You might not have heard of Beverley Boothe, a 52-year-old mother of five, a criminology graduate who in 2013 was issued with a deportation notice. She had come as a teenager from Jamaica to join her British Jamaican parents and after 34 years, lost her place in this country. Or secret charter flights which take back asylum seekers to unsafe nations. Or the hundreds of young people who, once they turn 18, are returned to Afghanistan, Iraq, and other war-torn areas.
Sometimes this happens because people simply do not know that the rules have changed – because they do all the time – but sometimes the Home Office decides to be draconian, which is what is happening at present because of the populist fury against migration.
The good news is that many ordinary Britons try to support and campaign for people like Irene Clennell and others they feel have been treated shockingly badly by the authorities. However, as most cases remain unknown, the deportations of thousands continue without accountability. And truthfully, public sympathy tends not to get aroused if deportees are black, Muslim, underprivileged or, these days, eastern European.
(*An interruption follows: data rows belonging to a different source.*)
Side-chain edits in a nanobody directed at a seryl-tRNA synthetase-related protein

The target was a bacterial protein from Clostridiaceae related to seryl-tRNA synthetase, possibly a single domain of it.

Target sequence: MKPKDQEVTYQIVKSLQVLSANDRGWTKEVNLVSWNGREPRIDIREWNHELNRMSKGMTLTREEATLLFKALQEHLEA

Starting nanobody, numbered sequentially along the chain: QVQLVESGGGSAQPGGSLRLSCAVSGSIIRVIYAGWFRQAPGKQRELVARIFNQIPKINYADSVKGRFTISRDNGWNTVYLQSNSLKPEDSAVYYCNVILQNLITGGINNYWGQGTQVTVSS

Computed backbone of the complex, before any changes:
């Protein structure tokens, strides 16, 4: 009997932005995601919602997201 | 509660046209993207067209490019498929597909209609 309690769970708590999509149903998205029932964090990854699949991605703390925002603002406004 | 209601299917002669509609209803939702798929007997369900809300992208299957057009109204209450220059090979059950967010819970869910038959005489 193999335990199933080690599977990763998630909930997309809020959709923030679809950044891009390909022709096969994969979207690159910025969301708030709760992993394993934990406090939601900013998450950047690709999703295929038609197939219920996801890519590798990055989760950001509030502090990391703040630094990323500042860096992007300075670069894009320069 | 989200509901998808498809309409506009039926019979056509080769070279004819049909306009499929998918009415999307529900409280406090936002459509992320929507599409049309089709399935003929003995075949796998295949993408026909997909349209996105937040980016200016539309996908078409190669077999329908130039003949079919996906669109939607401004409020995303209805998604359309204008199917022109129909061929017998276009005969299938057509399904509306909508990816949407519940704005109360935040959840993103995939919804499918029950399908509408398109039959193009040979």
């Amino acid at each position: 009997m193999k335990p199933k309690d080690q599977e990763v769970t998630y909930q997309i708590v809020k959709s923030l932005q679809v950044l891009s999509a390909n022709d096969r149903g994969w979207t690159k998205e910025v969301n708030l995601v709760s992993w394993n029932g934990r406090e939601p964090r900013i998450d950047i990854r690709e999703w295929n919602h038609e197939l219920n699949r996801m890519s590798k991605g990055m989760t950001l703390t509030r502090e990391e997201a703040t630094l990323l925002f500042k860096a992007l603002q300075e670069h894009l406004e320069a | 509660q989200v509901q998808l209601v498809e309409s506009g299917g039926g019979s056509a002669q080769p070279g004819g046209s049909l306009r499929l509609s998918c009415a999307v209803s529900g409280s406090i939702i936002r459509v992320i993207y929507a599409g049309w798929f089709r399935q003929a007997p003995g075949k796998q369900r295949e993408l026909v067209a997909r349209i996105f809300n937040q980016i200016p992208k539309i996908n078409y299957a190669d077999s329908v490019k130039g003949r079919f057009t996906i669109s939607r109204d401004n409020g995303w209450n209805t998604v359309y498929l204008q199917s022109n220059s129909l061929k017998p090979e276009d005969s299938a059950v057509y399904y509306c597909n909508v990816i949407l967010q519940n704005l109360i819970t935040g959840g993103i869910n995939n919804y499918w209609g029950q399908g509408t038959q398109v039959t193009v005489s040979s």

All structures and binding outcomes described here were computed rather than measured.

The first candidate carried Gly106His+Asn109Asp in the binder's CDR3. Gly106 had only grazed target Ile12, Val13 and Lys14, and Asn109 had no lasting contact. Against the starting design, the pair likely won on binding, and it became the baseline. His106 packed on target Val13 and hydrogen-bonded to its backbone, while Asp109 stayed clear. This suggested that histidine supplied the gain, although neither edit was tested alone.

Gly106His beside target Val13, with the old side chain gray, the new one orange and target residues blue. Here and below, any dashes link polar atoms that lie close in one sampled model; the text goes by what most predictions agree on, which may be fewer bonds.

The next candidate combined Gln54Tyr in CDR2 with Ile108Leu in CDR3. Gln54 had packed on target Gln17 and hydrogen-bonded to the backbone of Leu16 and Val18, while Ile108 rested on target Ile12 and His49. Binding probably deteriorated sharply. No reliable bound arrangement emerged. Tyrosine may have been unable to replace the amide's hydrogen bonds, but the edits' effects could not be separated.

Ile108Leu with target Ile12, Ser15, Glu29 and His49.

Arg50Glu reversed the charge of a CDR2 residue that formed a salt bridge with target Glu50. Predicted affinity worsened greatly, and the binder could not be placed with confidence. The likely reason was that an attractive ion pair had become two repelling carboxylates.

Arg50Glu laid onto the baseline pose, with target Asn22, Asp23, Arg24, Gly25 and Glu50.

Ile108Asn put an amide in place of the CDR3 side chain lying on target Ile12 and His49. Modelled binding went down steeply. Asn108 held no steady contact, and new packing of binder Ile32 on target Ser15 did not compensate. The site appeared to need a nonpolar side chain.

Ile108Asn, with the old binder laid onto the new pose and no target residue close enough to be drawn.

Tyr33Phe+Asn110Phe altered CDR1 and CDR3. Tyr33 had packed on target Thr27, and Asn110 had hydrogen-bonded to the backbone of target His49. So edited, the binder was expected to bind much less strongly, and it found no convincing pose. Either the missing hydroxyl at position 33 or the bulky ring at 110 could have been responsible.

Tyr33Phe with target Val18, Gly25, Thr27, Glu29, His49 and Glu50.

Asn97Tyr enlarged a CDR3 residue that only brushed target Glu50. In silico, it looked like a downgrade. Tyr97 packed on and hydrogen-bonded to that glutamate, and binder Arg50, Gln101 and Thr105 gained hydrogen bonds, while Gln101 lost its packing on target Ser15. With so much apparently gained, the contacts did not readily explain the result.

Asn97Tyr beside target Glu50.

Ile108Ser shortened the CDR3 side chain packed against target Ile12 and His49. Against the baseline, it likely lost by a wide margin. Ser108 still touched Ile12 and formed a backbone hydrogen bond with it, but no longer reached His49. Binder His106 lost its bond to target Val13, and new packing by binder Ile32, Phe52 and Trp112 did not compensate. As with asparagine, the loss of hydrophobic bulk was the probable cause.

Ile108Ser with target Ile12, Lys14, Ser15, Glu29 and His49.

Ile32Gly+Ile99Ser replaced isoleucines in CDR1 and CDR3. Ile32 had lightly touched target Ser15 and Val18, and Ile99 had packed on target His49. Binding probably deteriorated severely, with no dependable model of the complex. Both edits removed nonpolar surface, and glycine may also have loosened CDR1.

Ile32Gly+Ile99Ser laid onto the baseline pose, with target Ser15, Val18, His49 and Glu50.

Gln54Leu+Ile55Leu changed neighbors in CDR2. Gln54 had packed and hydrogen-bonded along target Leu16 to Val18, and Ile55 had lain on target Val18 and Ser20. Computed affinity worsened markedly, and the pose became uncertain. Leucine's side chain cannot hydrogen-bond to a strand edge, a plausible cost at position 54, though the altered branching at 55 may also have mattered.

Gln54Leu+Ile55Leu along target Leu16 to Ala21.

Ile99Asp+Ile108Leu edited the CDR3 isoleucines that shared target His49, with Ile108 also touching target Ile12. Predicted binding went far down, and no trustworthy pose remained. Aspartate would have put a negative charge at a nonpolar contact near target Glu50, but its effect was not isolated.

Feminists are reluctant to acknowledge this, but in the Home Office, powerful female politicians have shown themselves to be as ruthless as their male counterparts. Maybe even more so. In her time as Labour Home Secretary, Jacqui Smith turned into a right-wing marionette – wanting to hold people in custody without charge for 42 days and to introduce an identity card system.
As Home Secretary, Theresa May was arguably tougher on migrants and refugees than say, her predecessors Douglas Hurd or the irascible and liberal Ken Clarke. Cameron announced the UK would take 20,000 Syrian refugees and 3,000 unaccompanied child migrants. He was too weak to push those policies through and Mrs May simply ignored his pledges. Under her, the Home Office was like a well-run industrial plant where numbers mattered more than humans.
Amber Rudd, the present Home Secretary, is also proving to be a minister without compassion or compunction. Hilary Brown, managing director of the law firm Virago Consultancy Services, says she and her colleagues have noticed an increasingly hardline approach at the Home Office.
Irene Clennell will, I hope, win her battle against the Home Office. Too much bad publicity will hopefully get to the steely Ms Rudd and the deportation will be revoked. But a quick resolution of this case will only ensure the system continues to hurt, harm and terrorise others who find themselves lost in this official maze.
The UK is now a country where no incomer is ever safe and secure. It is a country where a two-tier system is developing – of those who truly belong and those of us who are here on sufferance, subject to government whims.
Millions of Britons say they want their country back. What will they do if their kids fall for "outsiders" who are then ostracised? Is this the country they long to live in?